The Compact Ignition Tokamak (CIT) was a plasma physics experiment that was designed but not built. It was designed by an inter-organizational team in the US led by Princeton Plasma Physics Laboratory. The experiment was designed to achieve a self-sustaining thermonuclear fusion reaction (ignition) in a tokamak with the minimum possible budget.

== History ==

CIT was to be the successor experiment to the Tokamak Fusion Test Reactor (TFTR). Where TFTR was designed to achieve Q>1 (more fusion power produced by the plasma than injected into the plasma), CIT was designed to achieve ignition, here defined as Q>10 (fusion power produced is more than ten times the heating power). Design of CIT began in 1986, at which point it was expected that construction would begin in 1988 and complete in 1993. The estimated cost of construction was $285 Million in 1986 dollars.

As development progressed, the tokamak design grew in size, magnetic field, and heating power. At some point in the early 1990s, the DOE canceled the project and supported instead the design of the Tokamak Physics Experiment (TPX), which was also never built.
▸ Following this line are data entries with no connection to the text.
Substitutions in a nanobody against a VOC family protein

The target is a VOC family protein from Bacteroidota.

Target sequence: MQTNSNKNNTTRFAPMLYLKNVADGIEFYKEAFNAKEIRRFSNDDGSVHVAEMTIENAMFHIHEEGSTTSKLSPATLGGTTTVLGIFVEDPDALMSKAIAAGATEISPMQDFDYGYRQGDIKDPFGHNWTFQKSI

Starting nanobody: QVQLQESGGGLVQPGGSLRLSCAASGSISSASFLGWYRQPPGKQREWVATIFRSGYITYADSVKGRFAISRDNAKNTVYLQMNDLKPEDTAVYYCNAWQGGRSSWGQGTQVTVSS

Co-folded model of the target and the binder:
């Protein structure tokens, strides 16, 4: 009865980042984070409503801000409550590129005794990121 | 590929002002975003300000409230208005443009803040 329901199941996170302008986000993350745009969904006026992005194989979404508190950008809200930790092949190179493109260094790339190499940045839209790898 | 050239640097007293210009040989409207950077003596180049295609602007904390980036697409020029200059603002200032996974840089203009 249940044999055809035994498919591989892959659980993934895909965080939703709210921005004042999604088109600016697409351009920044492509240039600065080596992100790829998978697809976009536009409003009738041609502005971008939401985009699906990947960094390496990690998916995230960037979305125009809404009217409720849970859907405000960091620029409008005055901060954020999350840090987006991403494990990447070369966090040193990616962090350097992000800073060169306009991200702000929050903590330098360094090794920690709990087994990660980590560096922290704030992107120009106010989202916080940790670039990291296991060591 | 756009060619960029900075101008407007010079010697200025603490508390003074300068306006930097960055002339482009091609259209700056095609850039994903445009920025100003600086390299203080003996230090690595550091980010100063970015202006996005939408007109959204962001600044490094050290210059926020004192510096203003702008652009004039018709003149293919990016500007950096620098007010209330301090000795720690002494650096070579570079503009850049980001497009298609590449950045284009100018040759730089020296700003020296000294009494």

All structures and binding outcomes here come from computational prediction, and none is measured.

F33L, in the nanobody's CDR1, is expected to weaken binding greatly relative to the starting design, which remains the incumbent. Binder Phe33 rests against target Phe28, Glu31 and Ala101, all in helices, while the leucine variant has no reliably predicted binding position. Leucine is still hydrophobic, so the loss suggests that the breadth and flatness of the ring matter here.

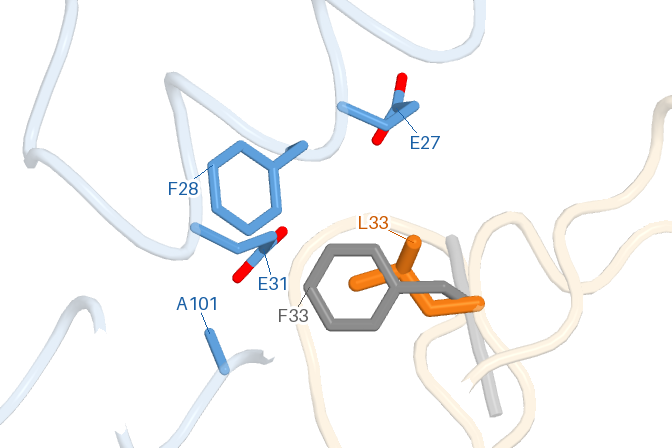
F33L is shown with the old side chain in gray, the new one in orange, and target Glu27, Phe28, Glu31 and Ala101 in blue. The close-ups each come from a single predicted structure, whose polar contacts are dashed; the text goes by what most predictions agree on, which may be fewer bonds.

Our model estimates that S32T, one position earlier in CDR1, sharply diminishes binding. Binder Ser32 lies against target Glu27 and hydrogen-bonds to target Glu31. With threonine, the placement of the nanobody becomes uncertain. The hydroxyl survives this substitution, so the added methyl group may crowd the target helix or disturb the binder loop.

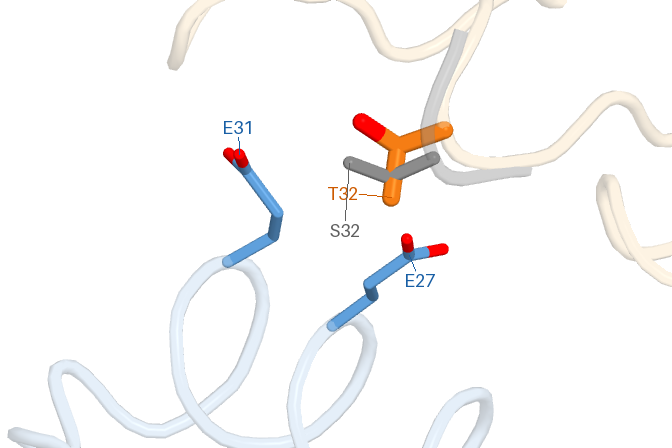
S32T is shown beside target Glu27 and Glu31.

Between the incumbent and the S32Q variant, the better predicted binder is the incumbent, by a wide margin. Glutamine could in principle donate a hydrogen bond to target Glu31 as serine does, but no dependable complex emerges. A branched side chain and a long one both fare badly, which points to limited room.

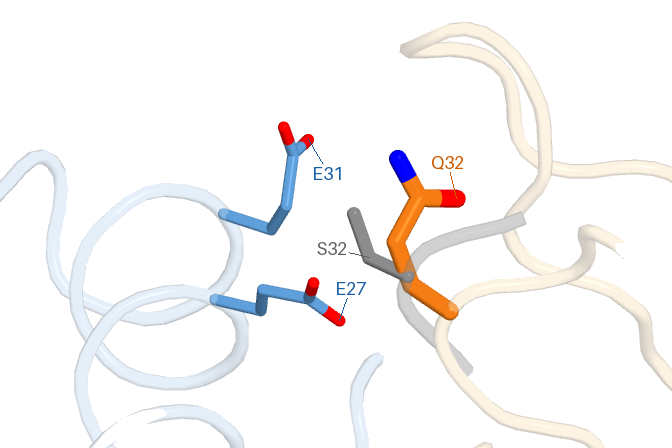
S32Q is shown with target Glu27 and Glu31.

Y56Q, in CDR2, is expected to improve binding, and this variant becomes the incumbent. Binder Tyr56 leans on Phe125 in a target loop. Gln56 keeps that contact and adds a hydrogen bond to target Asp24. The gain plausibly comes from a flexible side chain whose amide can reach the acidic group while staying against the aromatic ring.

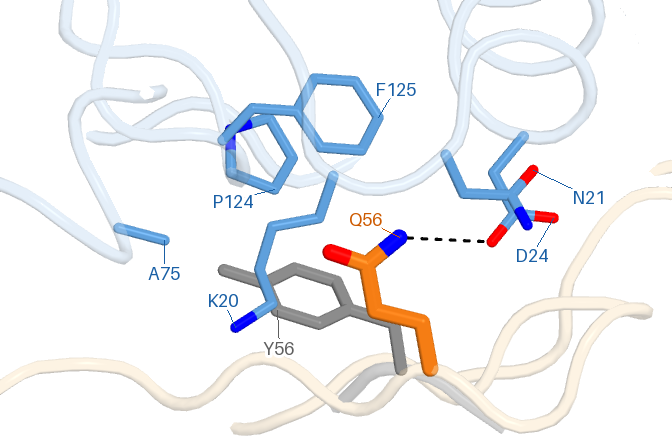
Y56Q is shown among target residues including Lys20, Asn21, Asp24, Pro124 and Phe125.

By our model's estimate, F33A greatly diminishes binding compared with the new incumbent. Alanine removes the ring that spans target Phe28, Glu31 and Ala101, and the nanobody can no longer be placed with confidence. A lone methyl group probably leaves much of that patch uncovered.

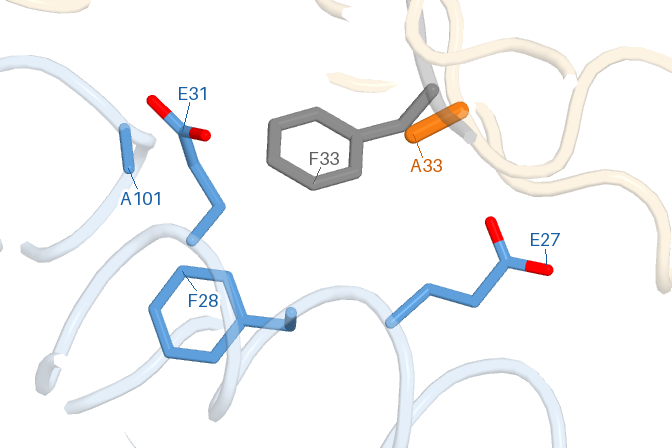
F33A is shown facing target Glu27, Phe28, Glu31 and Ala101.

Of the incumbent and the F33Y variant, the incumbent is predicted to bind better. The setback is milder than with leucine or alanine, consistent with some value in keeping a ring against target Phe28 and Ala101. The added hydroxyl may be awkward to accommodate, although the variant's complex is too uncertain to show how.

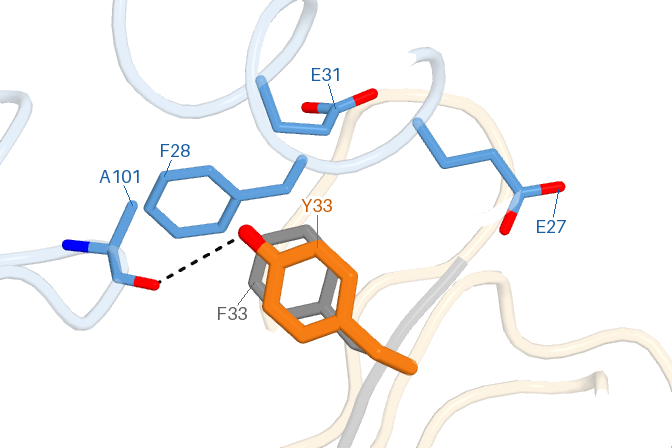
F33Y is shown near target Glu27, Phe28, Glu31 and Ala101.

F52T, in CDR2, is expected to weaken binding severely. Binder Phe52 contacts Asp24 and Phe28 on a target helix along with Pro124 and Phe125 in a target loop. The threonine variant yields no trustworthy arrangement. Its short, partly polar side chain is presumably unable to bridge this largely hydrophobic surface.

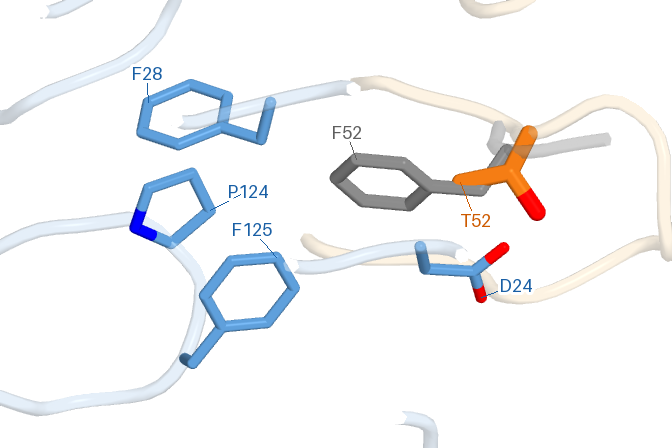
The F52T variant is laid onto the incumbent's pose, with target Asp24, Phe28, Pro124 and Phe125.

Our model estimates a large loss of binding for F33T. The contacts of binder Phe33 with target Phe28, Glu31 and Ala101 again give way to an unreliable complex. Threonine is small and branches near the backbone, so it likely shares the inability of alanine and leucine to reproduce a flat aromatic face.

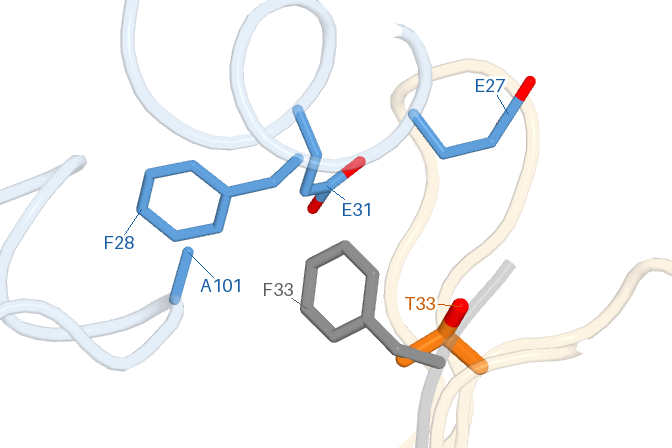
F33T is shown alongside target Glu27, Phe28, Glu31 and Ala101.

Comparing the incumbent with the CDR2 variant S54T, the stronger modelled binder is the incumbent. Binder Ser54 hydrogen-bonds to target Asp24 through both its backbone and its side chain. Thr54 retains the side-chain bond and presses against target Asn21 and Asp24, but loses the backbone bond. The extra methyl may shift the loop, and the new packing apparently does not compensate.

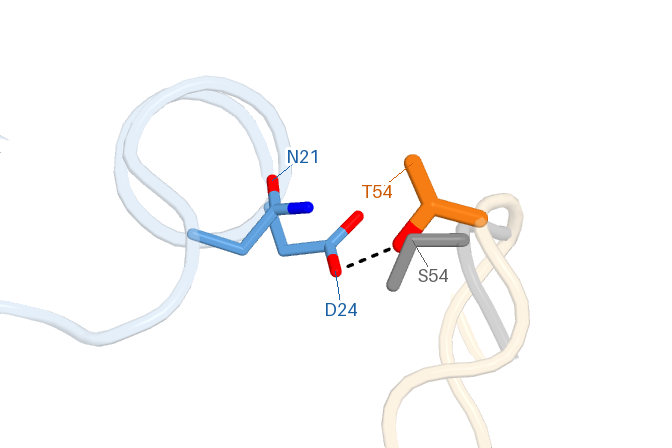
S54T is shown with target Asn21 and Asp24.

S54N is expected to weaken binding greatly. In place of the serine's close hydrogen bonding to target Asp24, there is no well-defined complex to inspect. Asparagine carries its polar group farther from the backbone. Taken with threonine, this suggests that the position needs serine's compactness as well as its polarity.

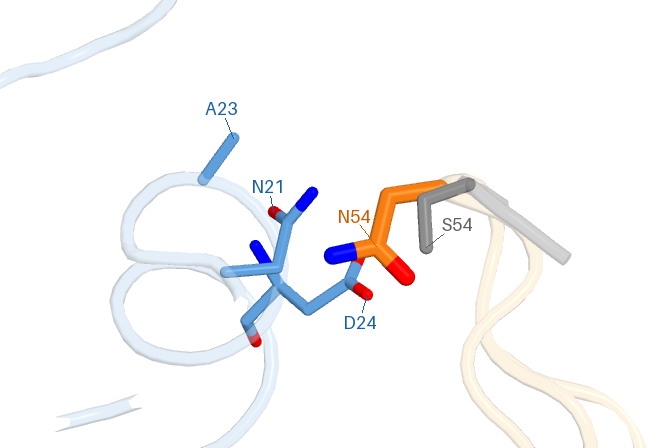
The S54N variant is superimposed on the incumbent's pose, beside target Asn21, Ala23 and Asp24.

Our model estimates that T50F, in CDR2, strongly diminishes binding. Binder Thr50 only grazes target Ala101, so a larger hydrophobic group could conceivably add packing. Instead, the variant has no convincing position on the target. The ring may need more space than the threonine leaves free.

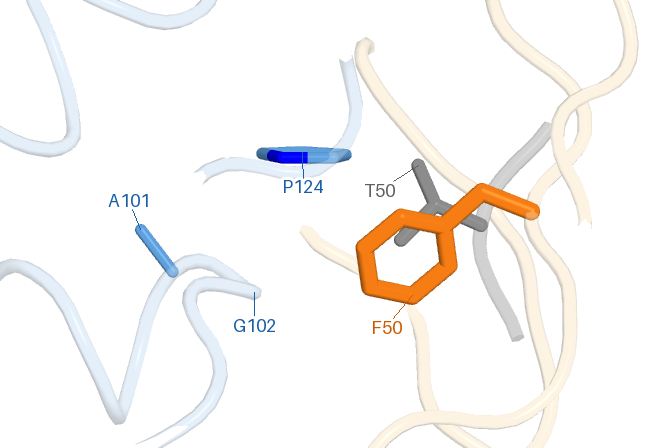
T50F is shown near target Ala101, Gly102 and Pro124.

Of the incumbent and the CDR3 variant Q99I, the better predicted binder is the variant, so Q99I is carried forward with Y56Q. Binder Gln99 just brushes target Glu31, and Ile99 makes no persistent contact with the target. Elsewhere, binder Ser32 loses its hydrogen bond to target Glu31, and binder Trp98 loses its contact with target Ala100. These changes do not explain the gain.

Further extensions of the compact high-field approach of CIT were studied in later U.S. national design projects for two proposed devices: the Burning Plasma Experiment (BPX) and the Fusion Ignition Research Experiment (FIRE).
The Snowmass 2002 national fusion community planning meeting concluded "IGNITOR, FIRE, and ITER would enable studies of the physics of burning plasma, advance fusion technology, and contribute to the development of fusion energy... There is confidence that ITER and FIRE will achieve burning plasma performance in H–mode based on an extensive experimental database...".

== Goals ==

The goal of the CIT was to produce an ignited plasma, which is defined as Q>10, and/or the ability to shut off auxiliary heating and have fusion power sustain the reaction. Furthermore it was designed to do this with a minimum possible budget.

The resultant design followed a path laid out by the earlier IGNITOR design, a compact, high-field design. To minimize cost, it was a compact (physically small) device. In order to achieve ignition conditions in a compact device, it was required to have a very high magnetic field, 10.4 (later 11) tesla. This was beyond the critical field capabilities of the Superconductors of the time, which necessitated the toroidal field coils be constructed out of copper cooled by Liquid nitrogen.

== Limitations ==
The goal of studying the physics and engineering of an ignited plasma with the minimum possible cost meant accepting a design that did not directly scale into a reactor (given the technology available at that time). Because the copper toroidal field coils would quickly heat up due to Ohmic heating, the experiment would be pulsed, achieving ignition for only 3–5 seconds, with minutes or hours of cool-down time between pulses. (More recent advances in high-field superconductors have led to a reconsideration of the pulsed high-field approach, such as the SPARC device being developed by Commonwealth Fusion Systems.)
Furthermore, because of the repetitive materials stresses inherent in a pulsed, high-field system, crack growth kept the total lifetime number of full-power pulses to 3,000.